Observer-based fast nonlinear MPC for multi-DOF maglev positioning system: Theory and experiment

Abstract

This paper presents an observer-based fast nonlinear model predictive control (NMPC) scheme for translation control of magnetically levitated (maglev) positioning system subject to input saturation. The motivation lies in the improvement of transient characteristics and control performance for positioning systems. The nonlinear dynamical translation model of the maglev positioning system is derived that does not affect the rotation dynamics with special current conditions. The disturbance estimation, obtained by nonlinear disturbance observer, is introduced in the state receding prediction to compensate the errors caused by disturbances and uncertainties.
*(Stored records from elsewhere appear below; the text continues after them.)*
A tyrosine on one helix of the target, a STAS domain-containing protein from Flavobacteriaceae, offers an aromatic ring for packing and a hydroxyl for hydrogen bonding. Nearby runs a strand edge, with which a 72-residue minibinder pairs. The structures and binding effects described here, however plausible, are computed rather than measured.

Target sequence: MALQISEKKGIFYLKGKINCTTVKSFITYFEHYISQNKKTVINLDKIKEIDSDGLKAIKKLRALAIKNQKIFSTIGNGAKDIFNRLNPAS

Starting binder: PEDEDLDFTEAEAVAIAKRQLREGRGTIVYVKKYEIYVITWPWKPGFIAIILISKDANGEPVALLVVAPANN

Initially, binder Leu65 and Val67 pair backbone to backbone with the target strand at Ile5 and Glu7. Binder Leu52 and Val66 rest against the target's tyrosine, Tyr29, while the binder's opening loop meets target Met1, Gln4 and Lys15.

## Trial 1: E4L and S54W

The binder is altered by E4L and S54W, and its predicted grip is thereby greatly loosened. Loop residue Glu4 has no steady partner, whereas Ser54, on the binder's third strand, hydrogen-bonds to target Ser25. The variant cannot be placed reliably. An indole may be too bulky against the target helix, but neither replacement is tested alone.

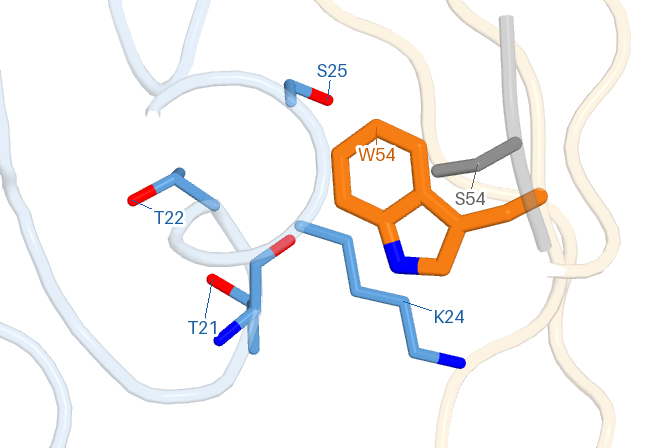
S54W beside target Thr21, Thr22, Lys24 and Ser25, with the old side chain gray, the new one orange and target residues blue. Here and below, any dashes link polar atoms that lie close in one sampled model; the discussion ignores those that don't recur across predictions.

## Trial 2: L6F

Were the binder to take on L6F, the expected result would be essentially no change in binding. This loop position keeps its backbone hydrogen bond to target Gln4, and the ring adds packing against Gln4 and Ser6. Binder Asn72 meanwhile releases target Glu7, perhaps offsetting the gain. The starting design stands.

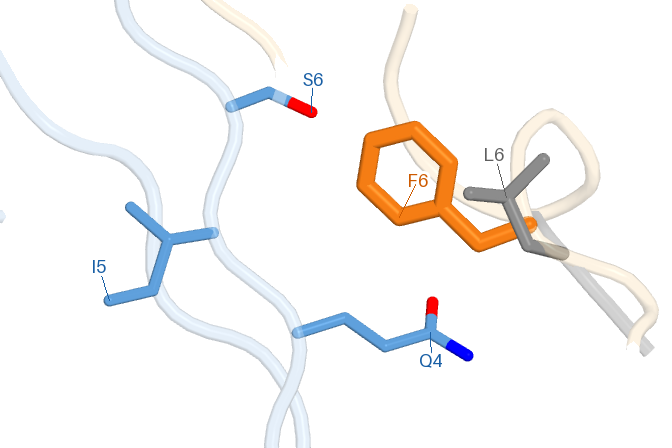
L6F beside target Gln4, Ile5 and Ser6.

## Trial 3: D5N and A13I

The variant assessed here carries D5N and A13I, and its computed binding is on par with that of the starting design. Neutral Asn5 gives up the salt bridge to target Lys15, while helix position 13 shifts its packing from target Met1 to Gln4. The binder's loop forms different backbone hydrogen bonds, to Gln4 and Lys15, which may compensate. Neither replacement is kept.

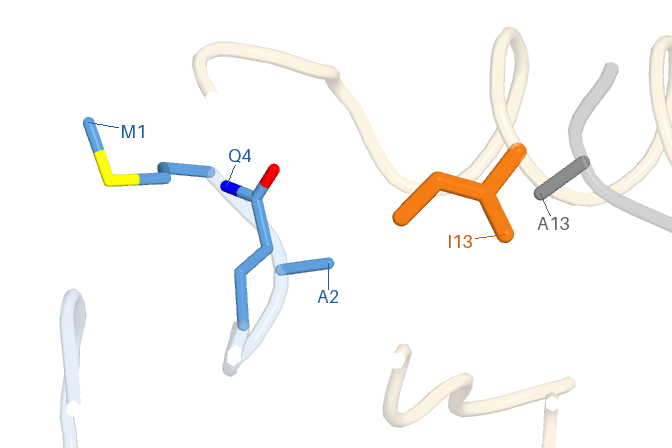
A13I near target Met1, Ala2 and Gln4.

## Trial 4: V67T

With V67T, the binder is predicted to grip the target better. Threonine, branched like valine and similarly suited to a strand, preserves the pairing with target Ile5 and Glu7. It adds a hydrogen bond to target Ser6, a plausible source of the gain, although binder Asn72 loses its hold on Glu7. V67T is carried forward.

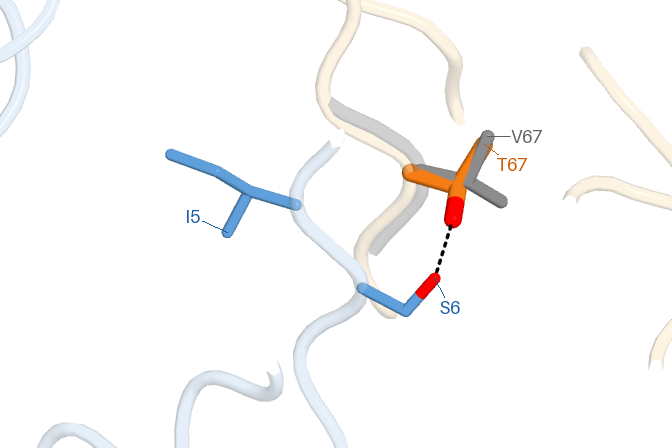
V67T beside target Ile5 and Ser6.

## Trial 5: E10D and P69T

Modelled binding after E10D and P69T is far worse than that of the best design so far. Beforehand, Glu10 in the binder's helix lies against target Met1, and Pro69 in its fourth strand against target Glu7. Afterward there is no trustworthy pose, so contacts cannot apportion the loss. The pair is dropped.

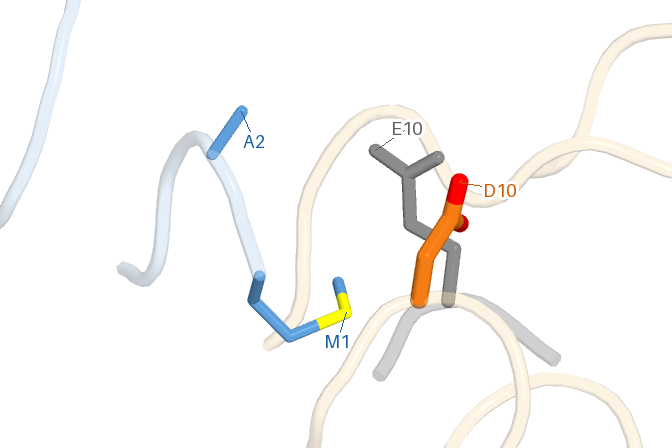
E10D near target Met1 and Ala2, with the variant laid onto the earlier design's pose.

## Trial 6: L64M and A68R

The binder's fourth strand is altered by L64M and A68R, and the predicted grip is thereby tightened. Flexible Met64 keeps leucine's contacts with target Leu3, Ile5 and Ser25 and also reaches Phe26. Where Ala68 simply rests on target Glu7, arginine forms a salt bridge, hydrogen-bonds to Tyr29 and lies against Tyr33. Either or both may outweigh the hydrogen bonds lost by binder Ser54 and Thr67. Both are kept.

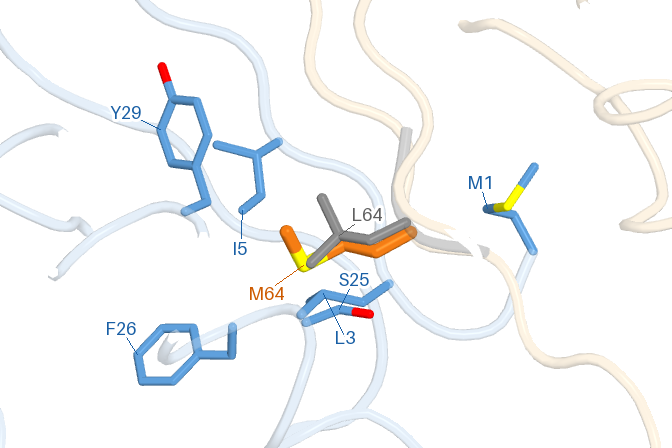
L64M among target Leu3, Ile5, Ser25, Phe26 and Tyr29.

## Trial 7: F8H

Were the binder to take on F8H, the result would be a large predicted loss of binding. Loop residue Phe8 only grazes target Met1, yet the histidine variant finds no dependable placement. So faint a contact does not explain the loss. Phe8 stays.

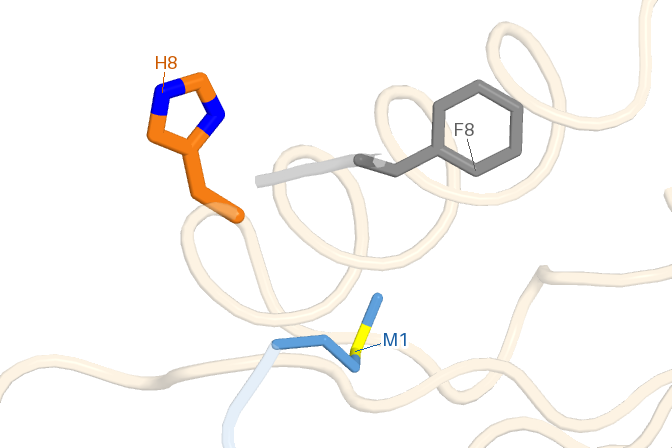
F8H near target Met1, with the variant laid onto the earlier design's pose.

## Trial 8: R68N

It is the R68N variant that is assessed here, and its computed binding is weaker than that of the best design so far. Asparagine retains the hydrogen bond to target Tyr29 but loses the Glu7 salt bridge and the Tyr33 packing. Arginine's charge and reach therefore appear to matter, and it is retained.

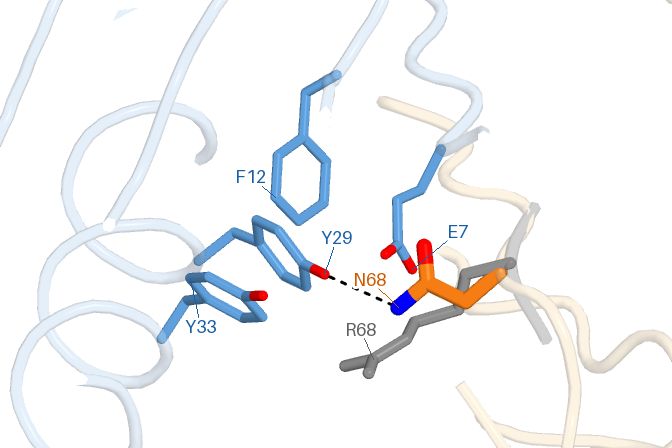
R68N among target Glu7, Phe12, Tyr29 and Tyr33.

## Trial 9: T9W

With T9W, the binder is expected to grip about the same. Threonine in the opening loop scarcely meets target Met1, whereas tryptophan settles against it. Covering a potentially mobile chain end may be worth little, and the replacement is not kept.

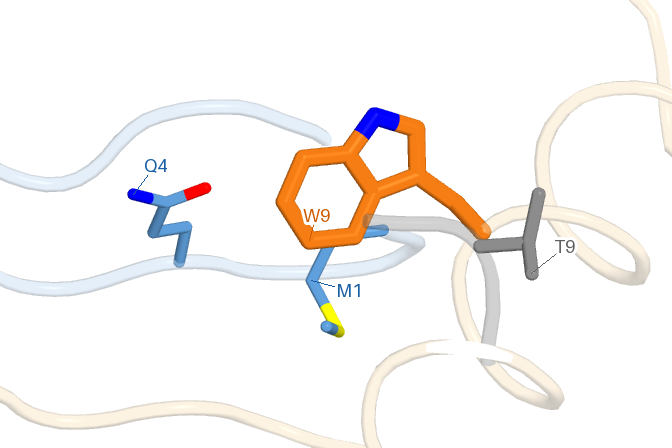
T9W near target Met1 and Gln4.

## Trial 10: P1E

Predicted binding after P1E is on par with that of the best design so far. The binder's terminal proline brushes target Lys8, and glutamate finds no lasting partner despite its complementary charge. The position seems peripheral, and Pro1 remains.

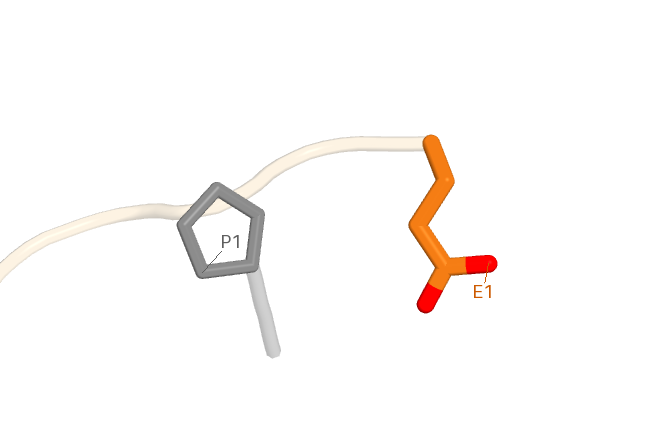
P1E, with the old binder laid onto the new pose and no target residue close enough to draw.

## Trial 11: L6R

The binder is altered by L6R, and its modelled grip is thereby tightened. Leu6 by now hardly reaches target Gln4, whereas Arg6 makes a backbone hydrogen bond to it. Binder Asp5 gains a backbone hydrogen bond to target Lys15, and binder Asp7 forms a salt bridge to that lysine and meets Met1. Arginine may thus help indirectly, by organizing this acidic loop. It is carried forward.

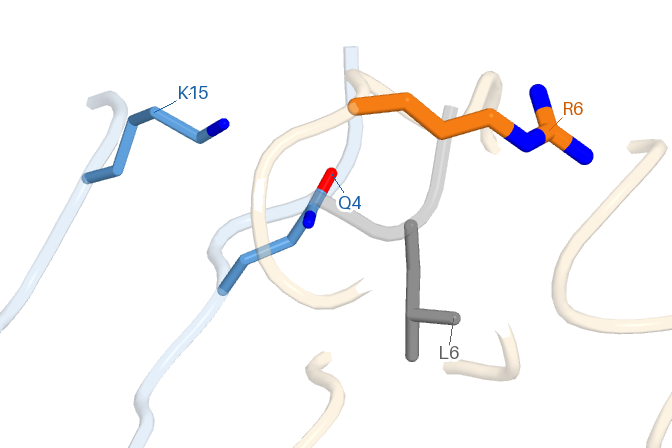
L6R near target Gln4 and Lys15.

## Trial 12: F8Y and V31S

To reduce the computational burden, the stability of the proposed NMPC is established without using any stability-related terminal costs or constraints, and only the short prediction horizon is required for real-time feasibility. The online optimization algorithm underlying the NMPC scheme takes the process constraints into account, and solves the optimal control problem using a parallel structure at each iteration. Comparative experiments are carried out on the positioner to validate the proposed controller has the outperformance in transient/steady-state trajectory tracking, frequency characteristics and robustness against disturbances. The proposed scheme also provides a guidance for the application of NMPC in industrial mechatronic system with fast dynamics.